One way these corporations avoid U.S, income taxes is to operate out of a post office box in the Cayman Islands, or just keep the money earned overseas over the seas. James Surowiecki, writing in the New Yorker, notes that “tax inversion” allows U.S. companies to merge with foreign firms, keep operating right here, but pay lower U.S. taxes. It’s a growing phenomenon. There was just one such deal in the 1980s, but there have been more than 50 in the last decade, most since 2009. The biggest was Pfizer’s $160 billion merger with an Irish company.

Again, it’s all perfectly legal, if immoral. These corporations hire top-talented tax lawyers, CPAs, lobbyists and bartenders to explain to members of Congress why beekeepers or lighthouse managers or bullfighters need special tax breaks, and they get them. I’ll bet not one single word in the budget was actually written by a member of Congress. The budget currently being debated is more than 2,000 pages, spends $1.149 trillion which works out to nearly $572 million per page. Last year the revenue and spending were about $3.5 trillion and $4.0 trillion, respectively, leaving a deficit of $474 billion. As huge as that is, it is more than an 11 percent decrease from the previous budget’s deficit of $535 billion. Our children will thank us.

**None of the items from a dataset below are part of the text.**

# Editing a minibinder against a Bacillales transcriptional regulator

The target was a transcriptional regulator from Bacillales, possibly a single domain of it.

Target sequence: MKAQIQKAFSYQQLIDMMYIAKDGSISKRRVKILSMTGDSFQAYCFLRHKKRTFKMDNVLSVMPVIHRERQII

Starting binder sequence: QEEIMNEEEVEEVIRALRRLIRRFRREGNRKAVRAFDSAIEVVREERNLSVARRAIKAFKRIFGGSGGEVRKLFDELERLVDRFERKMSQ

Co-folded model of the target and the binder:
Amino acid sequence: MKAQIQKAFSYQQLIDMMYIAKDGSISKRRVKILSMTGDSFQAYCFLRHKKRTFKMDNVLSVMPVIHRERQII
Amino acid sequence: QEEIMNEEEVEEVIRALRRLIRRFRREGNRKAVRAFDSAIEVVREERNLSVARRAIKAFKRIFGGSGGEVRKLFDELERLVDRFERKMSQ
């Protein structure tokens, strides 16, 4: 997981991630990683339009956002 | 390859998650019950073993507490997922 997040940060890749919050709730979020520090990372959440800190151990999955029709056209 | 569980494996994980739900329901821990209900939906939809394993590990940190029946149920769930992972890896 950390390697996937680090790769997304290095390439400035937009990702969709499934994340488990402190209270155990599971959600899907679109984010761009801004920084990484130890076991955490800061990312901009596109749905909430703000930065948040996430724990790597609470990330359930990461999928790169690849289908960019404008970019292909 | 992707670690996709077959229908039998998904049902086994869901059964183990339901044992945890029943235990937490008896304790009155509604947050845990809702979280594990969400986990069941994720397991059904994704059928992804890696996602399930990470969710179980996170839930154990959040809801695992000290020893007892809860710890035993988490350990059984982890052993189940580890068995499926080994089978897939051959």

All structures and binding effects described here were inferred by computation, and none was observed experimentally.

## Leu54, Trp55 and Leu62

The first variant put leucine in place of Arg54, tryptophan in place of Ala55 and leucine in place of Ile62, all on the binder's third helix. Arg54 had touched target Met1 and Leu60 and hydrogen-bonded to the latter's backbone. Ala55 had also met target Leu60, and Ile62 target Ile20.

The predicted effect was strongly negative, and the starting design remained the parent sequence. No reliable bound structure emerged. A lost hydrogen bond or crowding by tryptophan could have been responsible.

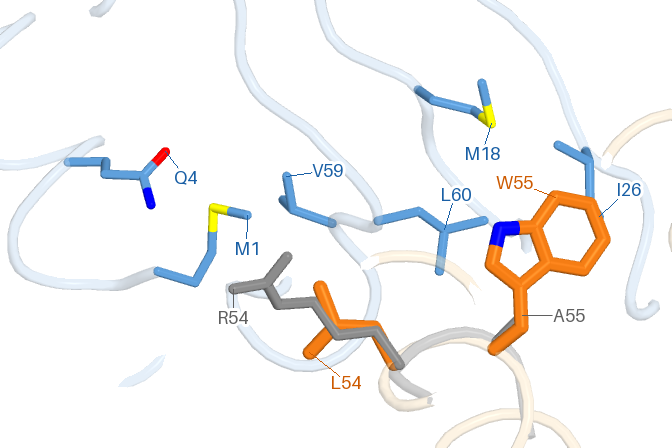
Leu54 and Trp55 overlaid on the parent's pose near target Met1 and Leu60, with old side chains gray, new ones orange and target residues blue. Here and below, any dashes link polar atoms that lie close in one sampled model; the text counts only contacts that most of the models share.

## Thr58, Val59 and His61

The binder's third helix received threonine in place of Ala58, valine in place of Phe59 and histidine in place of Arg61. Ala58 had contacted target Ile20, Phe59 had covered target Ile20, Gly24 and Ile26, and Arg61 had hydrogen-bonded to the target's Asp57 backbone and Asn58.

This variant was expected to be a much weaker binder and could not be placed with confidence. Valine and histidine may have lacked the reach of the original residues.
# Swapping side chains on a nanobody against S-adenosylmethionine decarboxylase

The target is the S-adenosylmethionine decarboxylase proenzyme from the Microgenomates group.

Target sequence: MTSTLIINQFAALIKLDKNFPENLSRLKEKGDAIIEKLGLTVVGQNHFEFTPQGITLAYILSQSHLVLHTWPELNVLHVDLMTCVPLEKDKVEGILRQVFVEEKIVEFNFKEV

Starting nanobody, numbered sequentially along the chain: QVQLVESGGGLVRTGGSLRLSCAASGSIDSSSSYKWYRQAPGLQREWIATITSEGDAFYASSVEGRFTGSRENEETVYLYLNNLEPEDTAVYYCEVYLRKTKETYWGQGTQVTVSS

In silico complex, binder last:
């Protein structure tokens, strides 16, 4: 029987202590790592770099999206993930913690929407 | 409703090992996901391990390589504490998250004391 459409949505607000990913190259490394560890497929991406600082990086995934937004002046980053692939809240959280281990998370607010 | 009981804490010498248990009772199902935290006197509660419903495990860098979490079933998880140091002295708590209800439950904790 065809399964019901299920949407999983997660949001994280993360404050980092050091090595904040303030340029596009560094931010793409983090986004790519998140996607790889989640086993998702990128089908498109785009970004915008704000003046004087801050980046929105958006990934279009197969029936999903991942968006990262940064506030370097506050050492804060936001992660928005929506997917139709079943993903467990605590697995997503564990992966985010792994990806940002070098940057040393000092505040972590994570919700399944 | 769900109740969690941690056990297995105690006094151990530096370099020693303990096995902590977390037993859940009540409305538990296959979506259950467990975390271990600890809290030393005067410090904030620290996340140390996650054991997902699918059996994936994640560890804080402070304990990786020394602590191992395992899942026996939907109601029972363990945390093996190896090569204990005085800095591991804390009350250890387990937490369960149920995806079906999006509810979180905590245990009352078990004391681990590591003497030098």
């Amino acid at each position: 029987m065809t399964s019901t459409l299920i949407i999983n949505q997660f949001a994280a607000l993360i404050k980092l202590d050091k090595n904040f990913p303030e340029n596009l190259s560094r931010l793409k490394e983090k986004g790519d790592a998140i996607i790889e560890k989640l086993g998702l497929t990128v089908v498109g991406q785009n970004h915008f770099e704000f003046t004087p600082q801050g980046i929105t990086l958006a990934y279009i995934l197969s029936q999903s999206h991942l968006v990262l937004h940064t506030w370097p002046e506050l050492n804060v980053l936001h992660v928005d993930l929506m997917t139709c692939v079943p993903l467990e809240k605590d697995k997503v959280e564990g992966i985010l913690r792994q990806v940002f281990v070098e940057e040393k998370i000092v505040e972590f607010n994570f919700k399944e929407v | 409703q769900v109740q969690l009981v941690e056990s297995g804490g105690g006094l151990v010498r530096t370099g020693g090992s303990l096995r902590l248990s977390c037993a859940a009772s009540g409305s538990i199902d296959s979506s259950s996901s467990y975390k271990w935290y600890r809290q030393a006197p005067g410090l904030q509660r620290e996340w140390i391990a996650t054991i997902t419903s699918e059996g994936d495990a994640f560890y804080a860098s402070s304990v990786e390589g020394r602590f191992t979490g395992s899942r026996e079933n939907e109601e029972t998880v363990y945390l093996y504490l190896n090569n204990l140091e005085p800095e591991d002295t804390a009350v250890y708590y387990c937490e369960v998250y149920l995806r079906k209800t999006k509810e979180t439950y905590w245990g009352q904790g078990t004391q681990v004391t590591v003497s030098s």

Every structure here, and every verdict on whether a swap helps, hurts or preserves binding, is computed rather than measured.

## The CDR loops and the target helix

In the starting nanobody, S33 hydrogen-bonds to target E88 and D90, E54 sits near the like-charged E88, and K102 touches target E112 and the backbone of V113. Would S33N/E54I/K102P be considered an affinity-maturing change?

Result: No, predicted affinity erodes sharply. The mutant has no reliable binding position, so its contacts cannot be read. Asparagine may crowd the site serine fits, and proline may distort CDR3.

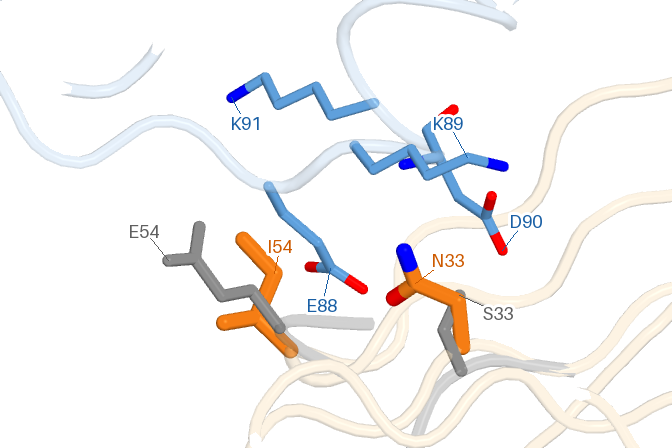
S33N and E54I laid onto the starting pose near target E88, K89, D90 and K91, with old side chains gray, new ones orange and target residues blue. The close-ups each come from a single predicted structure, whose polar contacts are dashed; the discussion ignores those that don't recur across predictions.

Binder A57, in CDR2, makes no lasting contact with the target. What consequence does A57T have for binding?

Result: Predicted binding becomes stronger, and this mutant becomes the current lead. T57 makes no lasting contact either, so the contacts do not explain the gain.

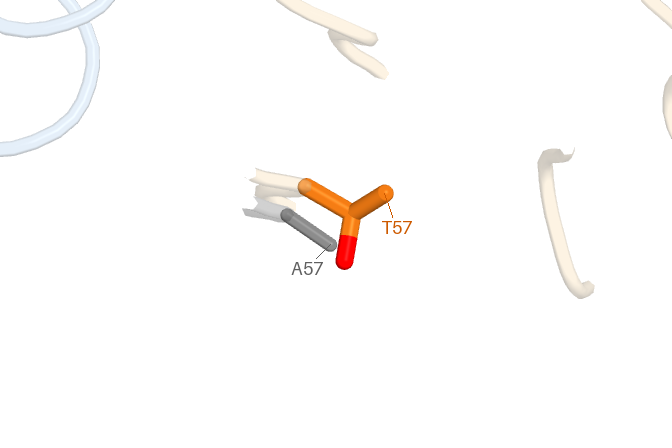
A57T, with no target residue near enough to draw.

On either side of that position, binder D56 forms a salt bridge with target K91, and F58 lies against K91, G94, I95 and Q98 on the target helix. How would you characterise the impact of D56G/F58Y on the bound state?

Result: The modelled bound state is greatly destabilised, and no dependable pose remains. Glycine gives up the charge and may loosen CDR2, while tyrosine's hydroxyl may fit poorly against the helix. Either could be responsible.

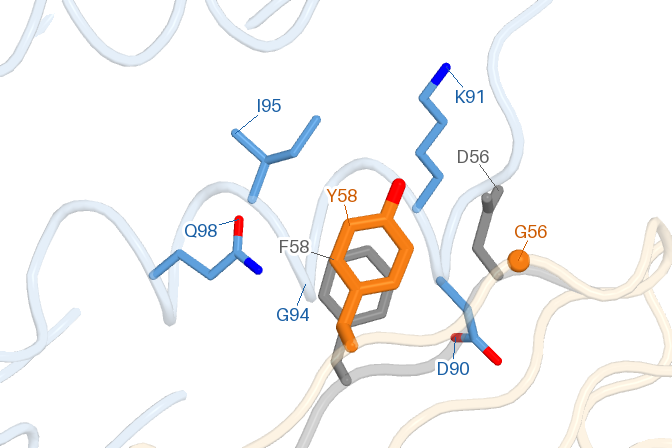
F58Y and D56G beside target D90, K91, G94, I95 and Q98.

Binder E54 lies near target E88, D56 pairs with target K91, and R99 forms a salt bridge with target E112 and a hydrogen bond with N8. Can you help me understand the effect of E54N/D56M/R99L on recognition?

Now let us discuss tax collectors, the most despicable creatures in society. Jesus thought so, in looking for apostles, or maybe disciples, I get them mixed up, he chose Matthew, a tax collector for the evil King Herod. Who better to change from despicable to good? Unfortunately, Saint Matthew, as he is now known, was martyred, but apparently not for being a tax collector. Today, we are facing a change in their ranks. After several false starts, the IRS is hiring for-profit debt collectors to chase down deadbeat tax dodgers. The problem is for years the IRS has been warning us not to trust anyone claiming to be a federal tax collecting agent who wants your money. Last year, more than 5,000 victims fell for the scam, giving fake agents $27 million, so now who are we to trust? As for the IRS, Congressional Republicans, pandering to the deadbeats, have cut the agency’s tax enforcement budget by one-fifth since 2010, when adjusted for inflation. I, for one, wish we had more IRS tax collectors so the rest of us wouldn’t have to make up the losses of those tax dodgers. One study showed that for every one dollar spent on hiring an IRS tax collector, 32 dollars were brought in.

Back here at the dining room table, maybe I can deduct the time I watch CBS.